Lion's head meatballs are the basic pork meatball with a little spicing, and chopped water chestnut (馬蹄 'maa tai') for crunch, braised and then wetly steam-finished. On a bed of something cabbage-like, four to a pot. They're considered a Shanghai thing, even though the cook who made them for you was probably Cantonese. They had to be 'mini' (迷你) of course, because there was only one diner (me). Usually lion's heads are big 'uns.
The mane is represented by cabbage or lettuce.

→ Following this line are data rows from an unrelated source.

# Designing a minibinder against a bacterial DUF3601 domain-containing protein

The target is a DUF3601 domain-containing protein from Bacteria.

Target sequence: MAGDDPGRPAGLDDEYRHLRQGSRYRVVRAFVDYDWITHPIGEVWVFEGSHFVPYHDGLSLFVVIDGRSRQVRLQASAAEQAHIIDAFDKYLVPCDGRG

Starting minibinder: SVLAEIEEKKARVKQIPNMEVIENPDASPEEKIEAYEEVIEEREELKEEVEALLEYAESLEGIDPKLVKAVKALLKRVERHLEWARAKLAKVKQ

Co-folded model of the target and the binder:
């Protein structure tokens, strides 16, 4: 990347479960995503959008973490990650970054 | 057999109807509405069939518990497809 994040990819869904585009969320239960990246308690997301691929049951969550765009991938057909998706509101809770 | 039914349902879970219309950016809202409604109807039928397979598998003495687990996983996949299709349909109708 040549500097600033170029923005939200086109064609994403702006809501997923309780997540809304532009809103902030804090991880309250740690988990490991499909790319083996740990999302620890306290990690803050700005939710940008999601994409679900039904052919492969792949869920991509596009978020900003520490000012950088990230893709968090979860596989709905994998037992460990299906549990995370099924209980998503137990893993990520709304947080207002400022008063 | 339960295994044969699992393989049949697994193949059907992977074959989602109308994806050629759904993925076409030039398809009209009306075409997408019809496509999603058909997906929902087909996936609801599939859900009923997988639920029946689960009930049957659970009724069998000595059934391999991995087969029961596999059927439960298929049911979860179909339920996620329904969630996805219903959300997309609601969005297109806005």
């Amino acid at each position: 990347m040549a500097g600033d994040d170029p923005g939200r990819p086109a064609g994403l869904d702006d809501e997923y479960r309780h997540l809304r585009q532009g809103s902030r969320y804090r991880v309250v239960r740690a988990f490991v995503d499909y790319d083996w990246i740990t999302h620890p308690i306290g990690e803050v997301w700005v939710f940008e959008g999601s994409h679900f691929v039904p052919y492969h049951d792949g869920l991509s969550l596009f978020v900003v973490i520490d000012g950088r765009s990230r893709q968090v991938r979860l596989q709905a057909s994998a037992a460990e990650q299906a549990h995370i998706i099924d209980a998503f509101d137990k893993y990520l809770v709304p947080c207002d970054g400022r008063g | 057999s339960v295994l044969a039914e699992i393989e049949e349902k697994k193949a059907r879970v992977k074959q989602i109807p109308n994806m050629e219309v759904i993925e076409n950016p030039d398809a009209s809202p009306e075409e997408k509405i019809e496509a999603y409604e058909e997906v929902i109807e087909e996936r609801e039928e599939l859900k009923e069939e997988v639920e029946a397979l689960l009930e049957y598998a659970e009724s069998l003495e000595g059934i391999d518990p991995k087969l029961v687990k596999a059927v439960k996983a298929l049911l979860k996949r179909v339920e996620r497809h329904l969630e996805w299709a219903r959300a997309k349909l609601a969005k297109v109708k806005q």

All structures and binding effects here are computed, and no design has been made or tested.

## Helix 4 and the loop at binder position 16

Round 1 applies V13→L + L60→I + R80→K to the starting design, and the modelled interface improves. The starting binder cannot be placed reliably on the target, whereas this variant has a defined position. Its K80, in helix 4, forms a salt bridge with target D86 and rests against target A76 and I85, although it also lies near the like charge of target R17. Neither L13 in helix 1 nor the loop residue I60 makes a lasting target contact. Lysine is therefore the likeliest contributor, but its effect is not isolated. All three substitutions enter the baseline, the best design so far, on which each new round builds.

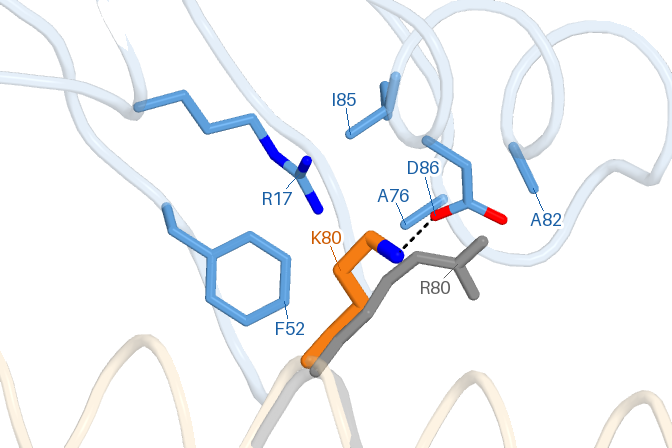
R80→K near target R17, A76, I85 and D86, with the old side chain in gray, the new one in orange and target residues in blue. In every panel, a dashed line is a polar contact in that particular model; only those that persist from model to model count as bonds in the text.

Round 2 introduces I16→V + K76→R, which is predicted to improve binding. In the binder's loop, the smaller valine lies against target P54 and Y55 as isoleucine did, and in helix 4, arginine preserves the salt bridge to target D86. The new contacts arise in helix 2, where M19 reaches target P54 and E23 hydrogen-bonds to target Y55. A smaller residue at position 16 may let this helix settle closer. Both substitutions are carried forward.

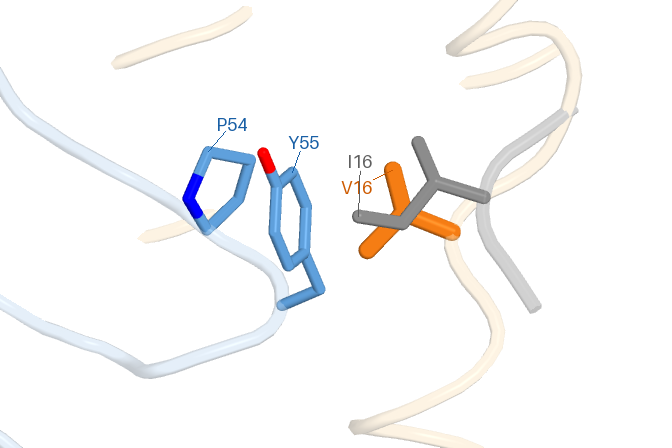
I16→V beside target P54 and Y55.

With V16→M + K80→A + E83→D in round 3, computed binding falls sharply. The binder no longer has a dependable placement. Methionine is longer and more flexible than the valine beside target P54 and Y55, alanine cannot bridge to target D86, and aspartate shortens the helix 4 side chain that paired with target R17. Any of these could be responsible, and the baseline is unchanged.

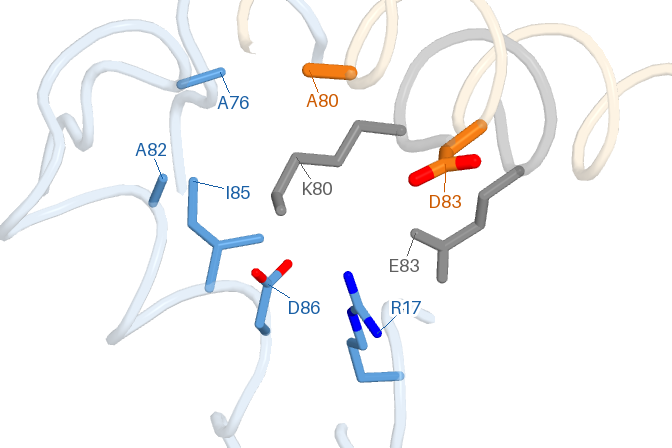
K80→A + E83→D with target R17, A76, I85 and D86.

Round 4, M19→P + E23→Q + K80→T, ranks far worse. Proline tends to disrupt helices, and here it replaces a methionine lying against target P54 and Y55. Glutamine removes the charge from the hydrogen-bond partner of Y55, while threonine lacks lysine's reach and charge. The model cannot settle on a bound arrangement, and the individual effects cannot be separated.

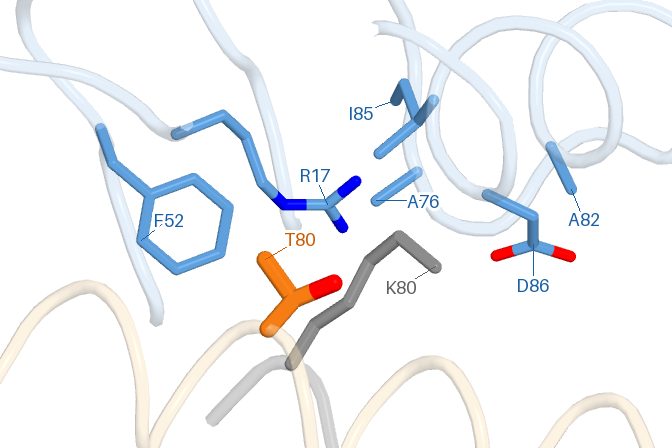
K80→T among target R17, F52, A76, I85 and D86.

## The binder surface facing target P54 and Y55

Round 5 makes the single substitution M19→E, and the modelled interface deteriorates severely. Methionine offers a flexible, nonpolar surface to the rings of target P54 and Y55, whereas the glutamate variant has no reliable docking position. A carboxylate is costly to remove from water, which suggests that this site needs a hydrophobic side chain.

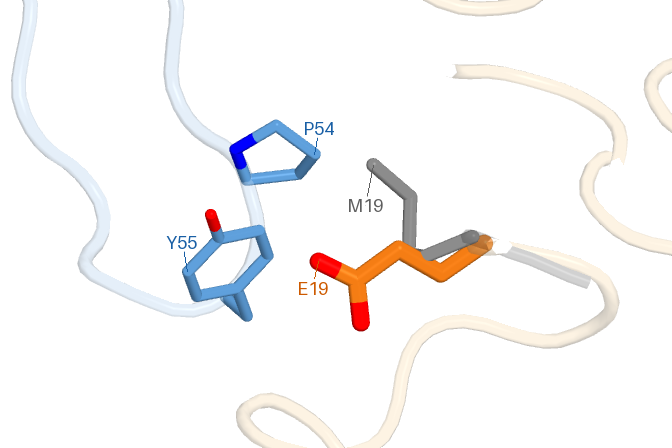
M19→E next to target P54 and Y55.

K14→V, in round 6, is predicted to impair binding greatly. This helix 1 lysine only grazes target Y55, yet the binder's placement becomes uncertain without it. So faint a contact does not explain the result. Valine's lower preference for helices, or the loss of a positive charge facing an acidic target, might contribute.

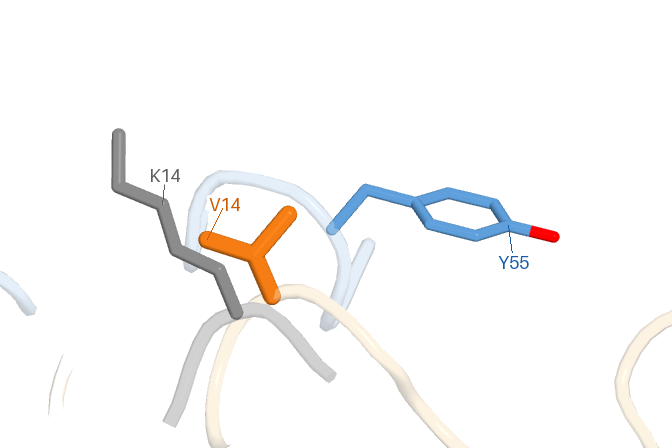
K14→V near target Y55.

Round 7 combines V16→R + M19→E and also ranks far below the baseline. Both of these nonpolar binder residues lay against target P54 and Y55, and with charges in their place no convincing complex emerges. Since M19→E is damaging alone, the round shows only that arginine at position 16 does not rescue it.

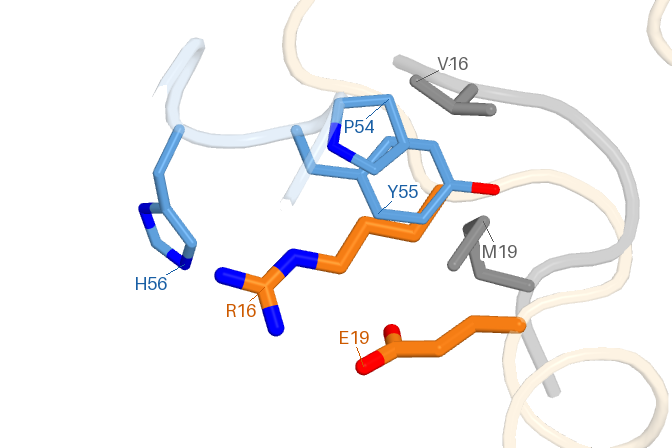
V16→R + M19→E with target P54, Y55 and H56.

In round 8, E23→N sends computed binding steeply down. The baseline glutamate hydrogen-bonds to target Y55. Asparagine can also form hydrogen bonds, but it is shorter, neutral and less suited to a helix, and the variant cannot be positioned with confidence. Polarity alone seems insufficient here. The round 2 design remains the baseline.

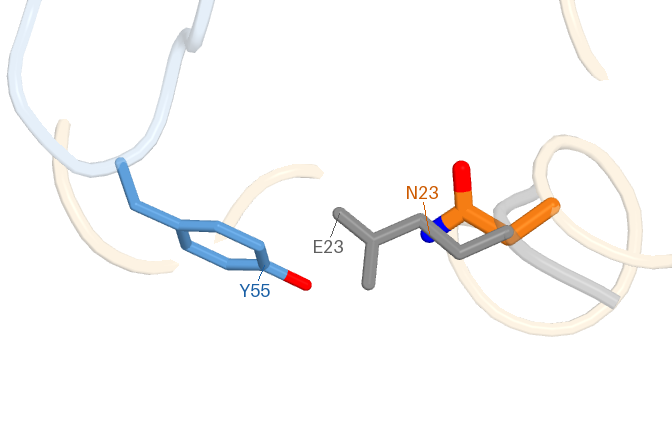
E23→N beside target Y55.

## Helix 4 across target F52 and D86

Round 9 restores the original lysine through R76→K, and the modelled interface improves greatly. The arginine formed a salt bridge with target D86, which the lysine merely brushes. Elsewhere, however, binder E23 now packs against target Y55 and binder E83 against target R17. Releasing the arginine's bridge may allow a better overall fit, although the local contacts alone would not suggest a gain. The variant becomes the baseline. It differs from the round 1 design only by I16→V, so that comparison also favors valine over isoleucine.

The soup came into play because I like noodles for slurping, and I needed a starch. Broth, dash of soy, pinch of sugar. Dump everything into a bowl, drizzle in a little Chekiang vinegar and add some sambal, then plonk myself down in the teevee-computer room to read and eat.


Heaven between chopsticks.


上海肉丸湯麵
Canto pronunciation: 'seung hoi yiuk yuen tong min'.


It's not particularly that I want to eat alone, but I like my own cooking, and my tastes have grown up since my youth. I do not wish to have meatloaf, or steak and potatoes. Or the Wasp versions of spaghetti and chops.

So, by long habit, I cook for myself. It's by no means an apathetic lack of choice thing. It's more like a life-style. San Francisco enthusiasm.




For your information, I am not from Shanghai, nor even Cantonese. Dutch-American ancestry. We went to Holland when I was two years old, I came back when I was college age. Dutch speaking, conversant in Cantonese, German, Indonesian. Foul-tongued when alone, multiple ways.